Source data
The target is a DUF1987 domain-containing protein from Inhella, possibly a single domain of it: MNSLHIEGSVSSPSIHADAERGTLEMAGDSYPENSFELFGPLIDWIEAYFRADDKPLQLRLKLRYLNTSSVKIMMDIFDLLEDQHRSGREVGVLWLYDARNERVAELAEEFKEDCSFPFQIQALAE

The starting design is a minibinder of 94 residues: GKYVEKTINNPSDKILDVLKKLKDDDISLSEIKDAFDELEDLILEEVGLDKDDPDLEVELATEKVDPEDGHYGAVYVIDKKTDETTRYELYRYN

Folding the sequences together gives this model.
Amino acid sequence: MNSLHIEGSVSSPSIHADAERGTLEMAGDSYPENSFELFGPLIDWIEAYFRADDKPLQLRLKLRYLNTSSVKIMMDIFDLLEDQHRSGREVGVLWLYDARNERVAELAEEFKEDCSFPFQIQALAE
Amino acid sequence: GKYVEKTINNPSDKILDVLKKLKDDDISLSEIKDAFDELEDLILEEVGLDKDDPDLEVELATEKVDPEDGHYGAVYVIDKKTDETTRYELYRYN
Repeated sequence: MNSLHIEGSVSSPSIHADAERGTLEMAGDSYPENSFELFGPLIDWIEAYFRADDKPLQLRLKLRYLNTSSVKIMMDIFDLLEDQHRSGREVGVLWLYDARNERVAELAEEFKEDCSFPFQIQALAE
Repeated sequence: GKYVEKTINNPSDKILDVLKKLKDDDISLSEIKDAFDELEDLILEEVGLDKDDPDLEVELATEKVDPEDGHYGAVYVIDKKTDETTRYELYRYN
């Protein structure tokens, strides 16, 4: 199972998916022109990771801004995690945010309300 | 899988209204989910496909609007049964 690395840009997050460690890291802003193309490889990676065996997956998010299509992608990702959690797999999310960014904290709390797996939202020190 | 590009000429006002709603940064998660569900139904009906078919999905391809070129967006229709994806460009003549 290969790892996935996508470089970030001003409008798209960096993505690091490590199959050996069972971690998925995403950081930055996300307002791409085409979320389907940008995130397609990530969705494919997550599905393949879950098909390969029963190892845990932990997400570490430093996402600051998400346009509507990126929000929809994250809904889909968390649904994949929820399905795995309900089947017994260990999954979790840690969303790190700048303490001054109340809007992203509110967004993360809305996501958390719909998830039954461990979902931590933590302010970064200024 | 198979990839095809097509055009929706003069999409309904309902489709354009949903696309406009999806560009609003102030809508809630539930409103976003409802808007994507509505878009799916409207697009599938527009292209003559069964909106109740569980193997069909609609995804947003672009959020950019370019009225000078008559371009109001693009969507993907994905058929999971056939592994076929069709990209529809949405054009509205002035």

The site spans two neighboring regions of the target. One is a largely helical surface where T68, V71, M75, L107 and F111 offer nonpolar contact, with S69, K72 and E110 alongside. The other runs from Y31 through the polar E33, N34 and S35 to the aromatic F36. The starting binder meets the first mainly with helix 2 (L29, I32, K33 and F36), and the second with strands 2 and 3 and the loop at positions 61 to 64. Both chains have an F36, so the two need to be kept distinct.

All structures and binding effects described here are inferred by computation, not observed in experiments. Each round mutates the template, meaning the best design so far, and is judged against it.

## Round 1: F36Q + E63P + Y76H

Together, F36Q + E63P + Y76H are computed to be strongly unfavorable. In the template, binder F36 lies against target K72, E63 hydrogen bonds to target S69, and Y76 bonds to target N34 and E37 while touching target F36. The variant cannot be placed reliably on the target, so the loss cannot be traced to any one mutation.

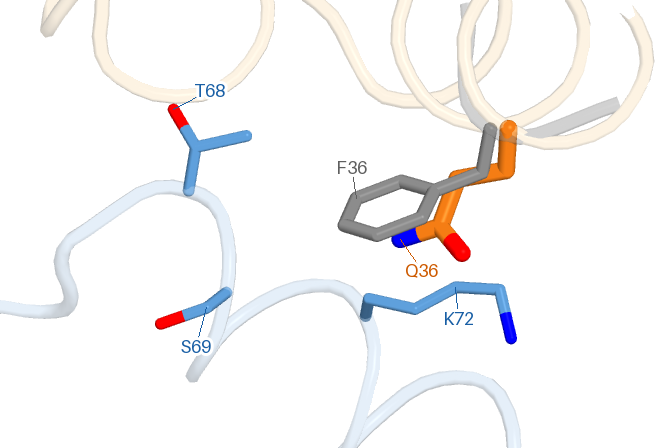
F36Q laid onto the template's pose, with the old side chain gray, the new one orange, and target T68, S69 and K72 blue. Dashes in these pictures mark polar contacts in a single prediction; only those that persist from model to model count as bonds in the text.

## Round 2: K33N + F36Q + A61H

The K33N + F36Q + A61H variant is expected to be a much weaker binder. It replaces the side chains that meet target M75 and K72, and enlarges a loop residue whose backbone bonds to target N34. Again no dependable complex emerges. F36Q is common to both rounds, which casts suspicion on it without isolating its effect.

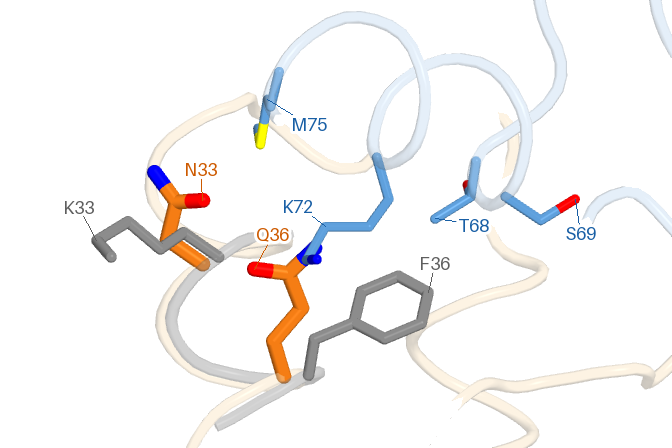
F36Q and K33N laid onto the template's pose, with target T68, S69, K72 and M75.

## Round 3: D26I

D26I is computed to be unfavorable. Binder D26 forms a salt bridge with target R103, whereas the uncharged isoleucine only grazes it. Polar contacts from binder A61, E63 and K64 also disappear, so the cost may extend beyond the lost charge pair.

• _EXERCISE AIM_: Repeat the records above verbatim, with no pictures in the result.

• _TASK ANSWER_:
The target is a DUF1987 domain-containing protein from Inhella, possibly a single domain of it: MNSLHIEGSVSSPSIHADAERGTLEMAGDSYPENSFELFGPLIDWIEAYFRADDKPLQLRLKLRYLNTSSVKIMMDIFDLLEDQHRSGREVGVLWLYDARNERVAELAEEFKEDCSFPFQIQALAE

The starting design is a minibinder of 94 residues: GKYVEKTINNPSDKILDVLKKLKDDDISLSEIKDAFDELEDLILEEVGLDKDDPDLEVELATEKVDPEDGHYGAVYVIDKKTDETTRYELYRYN

Folding the sequences together gives this model.
Amino acid sequence: MNSLHIEGSVSSPSIHADAERGTLEMAGDSYPENSFELFGPLIDWIEAYFRADDKPLQLRLKLRYLNTSSVKIMMDIFDLLEDQHRSGREVGVLWLYDARNERVAELAEEFKEDCSFPFQIQALAE
Amino acid sequence: GKYVEKTINNPSDKILDVLKKLKDDDISLSEIKDAFDELEDLILEEVGLDKDDPDLEVELATEKVDPEDGHYGAVYVIDKKTDETTRYELYRYN
Repeated sequence: MNSLHIEGSVSSPSIHADAERGTLEMAGDSYPENSFELFGPLIDWIEAYFRADDKPLQLRLKLRYLNTSSVKIMMDIFDLLEDQHRSGREVGVLWLYDARNERVAELAEEFKEDCSFPFQIQALAE
Repeated sequence: GKYVEKTINNPSDKILDVLKKLKDDDISLSEIKDAFDELEDLILEEVGLDKDDPDLEVELATEKVDPEDGHYGAVYVIDKKTDETTRYELYRYN
């Protein structure tokens, strides 16, 4: 199972998916022109990771801004995690945010309300 | 899988209204989910496909609007049964 690395840009997050460690890291802003193309490889990676065996997956998010299509992608990702959690797999999310960014904290709390797996939202020190 | 590009000429006002709603940064998660569900139904009906078919999905391809070129967006229709994806460009003549 290969790892996935996508470089970030001003409008798209960096993505690091490590199959050996069972971690998925995403950081930055996300307002791409085409979320389907940008995130397609990530969705494919997550599905393949879950098909390969029963190892845990932990997400570490430093996402600051998400346009509507990126929000929809994250809904889909968390649904994949929820399905795995309900089947017994260990999954979790840690969303790190700048303490001054109340809007992203509110967004993360809305996501958390719909998830039954461990979902931590933590302010970064200024 | 198979990839095809097509055009929706003069999409309904309902489709354009949903696309406009999806560009609003102030809508809630539930409103976003409802808007994507509505878009799916409207697009599938527009292209003559069964909106109740569980193997069909609609995804947003672009959020950019370019009225000078008559371009109001693009969507993907994905058929999971056939592994076929069709990209529809949405054009509205002035």

The site spans two neighboring regions of the target. One is a largely helical surface where T68, V71, M75, L107 and F111 offer nonpolar contact, with S69, K72 and E110 alongside. The other runs from Y31 through the polar E33, N34 and S35 to the aromatic F36. The starting binder meets the first mainly with helix 2 (L29, I32, K33 and F36), and the second with strands 2 and 3 and the loop at positions 61 to 64. Both chains have an F36, so the two need to be kept distinct.

All structures and binding effects described here are inferred by computation, not observed in experiments. Each round mutates the template, meaning the best design so far, and is judged against it.

## Round 1: F36Q + E63P + Y76H

Together, F36Q + E63P + Y76H are computed to be strongly unfavorable. In the template, binder F36 lies against target K72, E63 hydrogen bonds to target S69, and Y76 bonds to target N34 and E37 while touching target F36. The variant cannot be placed reliably on the target, so the loss cannot be traced to any one mutation.

F36Q laid onto the template's pose, with the old side chain gray, the new one orange, and target T68, S69 and K72 blue. Dashes in these pictures mark polar contacts in a single prediction; only those that persist from model to model count as bonds in the text.

## Round 2: K33N + F36Q + A61H

The K33N + F36Q + A61H variant is expected to be a much weaker binder. It replaces the side chains that meet target M75 and K72, and enlarges a loop residue whose backbone bonds to target N34. Again no dependable complex emerges. F36Q is common to both rounds, which casts suspicion on it without isolating its effect.

F36Q and K33N laid onto the template's pose, with target T68, S69, K72 and M75.

## Round 3: D26I

D26I is computed to be unfavorable. Binder D26 forms a salt bridge with target R103, whereas the uncharged isoleucine only grazes it. Polar contacts from binder A61, E63 and K64 also disappear, so the cost may extend beyond the lost charge pair.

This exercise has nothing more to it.